S’il y a bien une évidence, c’est cette relation qu’entretient la littérature avec les cafés. La preuve avec différents récits qui célèbrent ces endroits hors temps, les nombreux lecteurs pour qui la meilleure place de lecture se trouve à l’ombre d’un zinc, sans parler des photos innombrables sur les réseaux qui allient une tasse fumante au côté d’un livre. Alors cette semaine je vous emmène à Vienne à la terrasse d’un café.
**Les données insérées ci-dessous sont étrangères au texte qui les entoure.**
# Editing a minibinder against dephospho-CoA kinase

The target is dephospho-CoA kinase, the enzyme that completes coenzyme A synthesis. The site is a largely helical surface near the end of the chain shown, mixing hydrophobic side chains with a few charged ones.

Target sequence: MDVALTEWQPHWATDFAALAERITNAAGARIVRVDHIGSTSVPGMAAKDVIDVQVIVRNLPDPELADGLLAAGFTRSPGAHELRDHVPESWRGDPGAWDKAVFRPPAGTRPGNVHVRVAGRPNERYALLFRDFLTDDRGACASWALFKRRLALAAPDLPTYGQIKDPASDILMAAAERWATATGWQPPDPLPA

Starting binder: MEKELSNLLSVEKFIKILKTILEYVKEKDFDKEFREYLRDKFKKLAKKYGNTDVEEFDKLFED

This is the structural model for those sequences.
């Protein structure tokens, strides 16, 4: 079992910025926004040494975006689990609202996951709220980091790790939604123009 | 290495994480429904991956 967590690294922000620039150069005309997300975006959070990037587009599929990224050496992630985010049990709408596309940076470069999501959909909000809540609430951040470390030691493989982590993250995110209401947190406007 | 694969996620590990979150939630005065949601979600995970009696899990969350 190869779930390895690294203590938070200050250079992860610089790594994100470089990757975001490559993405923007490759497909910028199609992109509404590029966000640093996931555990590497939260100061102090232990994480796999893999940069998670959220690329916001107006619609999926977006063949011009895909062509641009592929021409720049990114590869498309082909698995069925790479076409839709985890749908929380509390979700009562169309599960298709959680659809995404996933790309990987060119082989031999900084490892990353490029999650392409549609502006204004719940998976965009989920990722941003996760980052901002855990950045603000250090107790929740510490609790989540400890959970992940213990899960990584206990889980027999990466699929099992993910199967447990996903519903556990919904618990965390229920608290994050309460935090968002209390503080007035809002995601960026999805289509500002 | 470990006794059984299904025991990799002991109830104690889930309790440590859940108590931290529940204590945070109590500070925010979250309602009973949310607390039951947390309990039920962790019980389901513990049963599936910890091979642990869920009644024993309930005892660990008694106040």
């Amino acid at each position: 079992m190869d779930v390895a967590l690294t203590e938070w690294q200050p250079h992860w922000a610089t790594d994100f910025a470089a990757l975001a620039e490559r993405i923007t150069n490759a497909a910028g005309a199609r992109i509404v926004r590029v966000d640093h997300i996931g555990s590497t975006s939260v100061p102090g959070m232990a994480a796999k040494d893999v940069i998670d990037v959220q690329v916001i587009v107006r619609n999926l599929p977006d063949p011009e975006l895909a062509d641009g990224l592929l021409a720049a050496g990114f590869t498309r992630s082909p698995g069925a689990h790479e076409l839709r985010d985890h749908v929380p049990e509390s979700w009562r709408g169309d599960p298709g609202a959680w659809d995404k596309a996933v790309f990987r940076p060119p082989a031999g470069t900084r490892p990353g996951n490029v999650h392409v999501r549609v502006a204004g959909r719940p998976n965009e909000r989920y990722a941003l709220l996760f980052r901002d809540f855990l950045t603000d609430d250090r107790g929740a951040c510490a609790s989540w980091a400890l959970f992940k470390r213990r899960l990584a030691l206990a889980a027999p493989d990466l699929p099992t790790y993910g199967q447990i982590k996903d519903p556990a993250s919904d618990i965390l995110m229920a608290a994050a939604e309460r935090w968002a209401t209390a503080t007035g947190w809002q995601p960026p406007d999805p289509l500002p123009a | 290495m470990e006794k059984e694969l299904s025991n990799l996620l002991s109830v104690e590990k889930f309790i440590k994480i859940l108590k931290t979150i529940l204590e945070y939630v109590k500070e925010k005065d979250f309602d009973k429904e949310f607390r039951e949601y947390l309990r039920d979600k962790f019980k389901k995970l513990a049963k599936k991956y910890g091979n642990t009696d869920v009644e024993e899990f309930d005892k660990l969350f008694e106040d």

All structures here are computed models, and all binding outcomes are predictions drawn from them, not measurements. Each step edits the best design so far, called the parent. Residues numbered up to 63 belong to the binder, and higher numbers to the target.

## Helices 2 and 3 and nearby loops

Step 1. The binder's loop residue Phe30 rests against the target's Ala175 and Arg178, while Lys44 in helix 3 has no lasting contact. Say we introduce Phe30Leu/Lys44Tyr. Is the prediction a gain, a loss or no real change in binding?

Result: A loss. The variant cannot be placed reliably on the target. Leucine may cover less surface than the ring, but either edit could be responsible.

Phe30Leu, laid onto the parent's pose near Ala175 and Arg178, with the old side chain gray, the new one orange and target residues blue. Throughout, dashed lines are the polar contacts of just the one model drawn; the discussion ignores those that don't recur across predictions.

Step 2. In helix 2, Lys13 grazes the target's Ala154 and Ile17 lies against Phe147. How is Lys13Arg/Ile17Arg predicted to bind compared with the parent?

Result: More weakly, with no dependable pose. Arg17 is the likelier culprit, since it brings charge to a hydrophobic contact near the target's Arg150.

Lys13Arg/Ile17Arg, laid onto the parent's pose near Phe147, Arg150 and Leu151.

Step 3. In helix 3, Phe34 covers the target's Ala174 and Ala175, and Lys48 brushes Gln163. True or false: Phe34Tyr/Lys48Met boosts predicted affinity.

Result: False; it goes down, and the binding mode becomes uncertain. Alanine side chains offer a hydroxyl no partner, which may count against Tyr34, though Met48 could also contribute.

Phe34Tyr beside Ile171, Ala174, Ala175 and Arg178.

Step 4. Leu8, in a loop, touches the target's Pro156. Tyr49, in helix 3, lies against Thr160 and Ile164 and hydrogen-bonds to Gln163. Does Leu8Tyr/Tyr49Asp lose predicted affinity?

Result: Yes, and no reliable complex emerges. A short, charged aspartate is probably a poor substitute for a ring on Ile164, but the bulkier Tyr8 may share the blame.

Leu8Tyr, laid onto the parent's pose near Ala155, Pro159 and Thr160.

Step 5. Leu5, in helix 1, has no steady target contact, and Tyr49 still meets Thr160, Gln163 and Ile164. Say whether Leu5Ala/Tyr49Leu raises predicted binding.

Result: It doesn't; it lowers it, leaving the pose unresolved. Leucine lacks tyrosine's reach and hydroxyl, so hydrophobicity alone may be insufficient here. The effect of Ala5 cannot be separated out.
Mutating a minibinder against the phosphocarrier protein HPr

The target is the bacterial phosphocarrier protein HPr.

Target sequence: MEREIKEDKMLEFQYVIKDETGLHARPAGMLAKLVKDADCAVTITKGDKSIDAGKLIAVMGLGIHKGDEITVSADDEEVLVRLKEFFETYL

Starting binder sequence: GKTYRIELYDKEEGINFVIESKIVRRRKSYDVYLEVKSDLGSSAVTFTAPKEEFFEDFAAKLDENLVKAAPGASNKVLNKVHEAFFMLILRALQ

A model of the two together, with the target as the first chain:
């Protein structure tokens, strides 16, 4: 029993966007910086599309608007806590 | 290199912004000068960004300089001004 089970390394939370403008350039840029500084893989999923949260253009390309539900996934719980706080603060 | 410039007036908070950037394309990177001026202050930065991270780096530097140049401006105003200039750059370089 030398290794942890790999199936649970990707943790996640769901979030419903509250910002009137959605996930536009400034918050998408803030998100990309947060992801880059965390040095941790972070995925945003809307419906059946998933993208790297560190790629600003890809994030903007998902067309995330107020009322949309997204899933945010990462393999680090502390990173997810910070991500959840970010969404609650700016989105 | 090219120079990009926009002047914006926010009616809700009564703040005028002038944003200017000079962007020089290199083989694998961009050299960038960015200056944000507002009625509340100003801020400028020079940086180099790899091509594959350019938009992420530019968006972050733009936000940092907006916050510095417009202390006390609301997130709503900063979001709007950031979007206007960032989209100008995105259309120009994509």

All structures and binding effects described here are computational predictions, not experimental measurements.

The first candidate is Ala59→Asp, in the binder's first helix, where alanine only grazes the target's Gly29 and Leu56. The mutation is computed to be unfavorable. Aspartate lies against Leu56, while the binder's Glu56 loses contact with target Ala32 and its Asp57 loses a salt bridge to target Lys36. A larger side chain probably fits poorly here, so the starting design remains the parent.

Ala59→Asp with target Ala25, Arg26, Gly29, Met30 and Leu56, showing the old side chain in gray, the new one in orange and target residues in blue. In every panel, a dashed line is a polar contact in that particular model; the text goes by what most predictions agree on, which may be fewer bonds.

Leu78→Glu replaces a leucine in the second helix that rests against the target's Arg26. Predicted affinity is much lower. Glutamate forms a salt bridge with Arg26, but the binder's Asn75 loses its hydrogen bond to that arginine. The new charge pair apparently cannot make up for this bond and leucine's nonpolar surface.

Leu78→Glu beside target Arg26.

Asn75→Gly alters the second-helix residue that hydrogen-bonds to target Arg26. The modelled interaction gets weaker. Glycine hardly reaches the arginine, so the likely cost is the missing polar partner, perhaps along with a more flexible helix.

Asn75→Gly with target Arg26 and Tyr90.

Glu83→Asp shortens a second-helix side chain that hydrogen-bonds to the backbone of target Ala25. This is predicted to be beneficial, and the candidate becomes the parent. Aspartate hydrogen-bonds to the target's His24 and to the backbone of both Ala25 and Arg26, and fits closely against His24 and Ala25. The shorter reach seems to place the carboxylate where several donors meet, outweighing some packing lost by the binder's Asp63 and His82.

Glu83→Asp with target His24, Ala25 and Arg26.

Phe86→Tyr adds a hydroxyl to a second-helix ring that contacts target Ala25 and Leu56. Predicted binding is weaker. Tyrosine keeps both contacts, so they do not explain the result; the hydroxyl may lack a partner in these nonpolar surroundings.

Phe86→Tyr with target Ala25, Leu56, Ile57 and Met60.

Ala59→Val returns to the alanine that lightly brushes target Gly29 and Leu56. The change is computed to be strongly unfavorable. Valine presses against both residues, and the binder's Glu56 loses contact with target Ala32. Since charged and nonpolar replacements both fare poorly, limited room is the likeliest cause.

Celui au cœur duquel Robert Seethaler a décidé de nous transporter dans son nouveau récit.
L’histoire se déroule à la fin des années 60 à Vienne, dans ce quartier populaire près de la Leopoldstrasse, du Prater et du vieux Danube. De cette énergie nouvelle parcourant la ville et tentant d’effacer les stigmates d’un passé douloureux, Robert Simon, 31 ans, orphelin et célibataire, homme à tout faire au marché, se décide à reprendre un café abandonné, nourrissant le rêve de continuer à célébrer une vie de quartier. Encouragé par les commerçants du marché, il va transformer le local à l’abandon en un lieu sobre et accueillant. Dans ce café qui restera à jamais sans nom, vont se croiser des vies, celles pour lesquelles l’auteur nourrit une véritable affection. Ces existences simples, marginales ou routinières, racontant chacune leur histoire, campées dans leur solitude, leurs espoirs ou leurs regrets. L’auteur tel un photographe excelle dans cet art du portrait qu’il livre, empreint de douceur et d’émotion. Et ce n’est pas parce qu’il ne se passe rien en apparence qu’il n’y a pas de grandeur au récit, au contraire. Narrer le quotidien, les anonymes est un art que l’auteur maîtrise à la perfection. On se délecte à observer ce monde qui, grâce à la prose de Robert Seethaler, lui confère une véritable poésie, une tendresse particulière. Il offre ici un véritable portrait d’humanité. Alors oui, parfois une tartine de saindoux ou des cornichons au sel suffisent au bonheur.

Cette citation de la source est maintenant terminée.